══ SUPPLIED INFORMATION

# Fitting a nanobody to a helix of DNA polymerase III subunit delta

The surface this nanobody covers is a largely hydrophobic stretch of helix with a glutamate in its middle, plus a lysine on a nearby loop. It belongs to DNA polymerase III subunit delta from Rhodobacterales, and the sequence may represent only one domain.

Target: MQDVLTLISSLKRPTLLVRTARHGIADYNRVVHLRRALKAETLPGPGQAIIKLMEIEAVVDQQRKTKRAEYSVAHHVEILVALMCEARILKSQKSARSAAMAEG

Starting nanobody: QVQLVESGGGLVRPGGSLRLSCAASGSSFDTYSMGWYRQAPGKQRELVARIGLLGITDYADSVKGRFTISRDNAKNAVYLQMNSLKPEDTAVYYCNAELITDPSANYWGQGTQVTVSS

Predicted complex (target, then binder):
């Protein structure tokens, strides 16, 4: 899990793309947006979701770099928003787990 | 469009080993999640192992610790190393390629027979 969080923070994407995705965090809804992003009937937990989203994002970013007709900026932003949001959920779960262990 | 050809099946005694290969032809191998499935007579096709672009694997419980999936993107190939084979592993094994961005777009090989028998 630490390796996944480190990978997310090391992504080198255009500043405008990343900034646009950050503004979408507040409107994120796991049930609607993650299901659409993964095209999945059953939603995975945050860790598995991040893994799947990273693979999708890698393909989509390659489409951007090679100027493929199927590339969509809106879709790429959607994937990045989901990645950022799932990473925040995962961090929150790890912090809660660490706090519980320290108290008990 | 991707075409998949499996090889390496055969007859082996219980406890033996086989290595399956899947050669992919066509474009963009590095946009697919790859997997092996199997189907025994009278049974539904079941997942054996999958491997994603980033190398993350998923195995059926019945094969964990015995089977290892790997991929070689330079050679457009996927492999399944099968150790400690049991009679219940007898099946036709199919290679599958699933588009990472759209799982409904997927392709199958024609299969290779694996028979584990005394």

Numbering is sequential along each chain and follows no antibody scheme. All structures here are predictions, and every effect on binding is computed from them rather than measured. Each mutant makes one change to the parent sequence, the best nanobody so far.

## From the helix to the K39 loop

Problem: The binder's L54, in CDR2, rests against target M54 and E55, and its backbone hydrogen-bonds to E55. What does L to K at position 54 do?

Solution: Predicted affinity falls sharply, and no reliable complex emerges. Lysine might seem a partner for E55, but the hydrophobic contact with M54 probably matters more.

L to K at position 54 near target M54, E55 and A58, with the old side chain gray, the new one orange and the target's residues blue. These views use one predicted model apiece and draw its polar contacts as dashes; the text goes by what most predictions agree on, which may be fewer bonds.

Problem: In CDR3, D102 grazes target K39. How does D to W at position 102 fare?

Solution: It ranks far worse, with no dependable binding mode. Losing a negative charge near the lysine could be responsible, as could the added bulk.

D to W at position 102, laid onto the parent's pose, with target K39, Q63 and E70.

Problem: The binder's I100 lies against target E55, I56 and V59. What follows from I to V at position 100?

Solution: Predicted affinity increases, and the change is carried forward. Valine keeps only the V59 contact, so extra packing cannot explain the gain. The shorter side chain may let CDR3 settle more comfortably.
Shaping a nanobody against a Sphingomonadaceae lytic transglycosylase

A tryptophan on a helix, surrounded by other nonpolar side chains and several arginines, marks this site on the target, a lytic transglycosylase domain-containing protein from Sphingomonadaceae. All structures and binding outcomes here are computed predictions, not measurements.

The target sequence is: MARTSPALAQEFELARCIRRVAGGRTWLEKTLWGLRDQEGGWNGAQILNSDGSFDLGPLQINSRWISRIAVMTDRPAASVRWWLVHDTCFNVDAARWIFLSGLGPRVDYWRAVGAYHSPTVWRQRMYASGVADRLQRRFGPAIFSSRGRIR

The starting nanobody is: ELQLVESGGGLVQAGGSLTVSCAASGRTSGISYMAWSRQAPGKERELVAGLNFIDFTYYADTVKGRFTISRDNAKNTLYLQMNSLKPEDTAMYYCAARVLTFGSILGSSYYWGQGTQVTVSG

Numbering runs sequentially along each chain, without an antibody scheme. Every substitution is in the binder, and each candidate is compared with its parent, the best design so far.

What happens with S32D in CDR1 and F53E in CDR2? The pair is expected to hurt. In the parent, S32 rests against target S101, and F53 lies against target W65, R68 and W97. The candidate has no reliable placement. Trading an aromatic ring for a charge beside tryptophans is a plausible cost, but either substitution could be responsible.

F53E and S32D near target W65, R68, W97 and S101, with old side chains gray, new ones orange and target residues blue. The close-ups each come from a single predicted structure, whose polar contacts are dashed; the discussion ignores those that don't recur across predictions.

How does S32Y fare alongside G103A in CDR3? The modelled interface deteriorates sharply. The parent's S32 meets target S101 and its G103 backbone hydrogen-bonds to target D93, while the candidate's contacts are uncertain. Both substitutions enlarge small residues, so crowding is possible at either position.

════

--- REQUIRED WORK ---
Repeat exactly the lines above from the one with "Problem: In CDR3, D102" up to and including the one with "D to W at position 102, laid". No other line belongs in the reply.

--- OUTPUT ---
Problem: In CDR3, D102 grazes target K39. How does D to W at position 102 fare?

Solution: It ranks far worse, with no dependable binding mode. Losing a negative charge near the lysine could be responsible, as could the added bulk.

D to W at position 102, laid onto the parent's pose, with target K39, Q63 and E70.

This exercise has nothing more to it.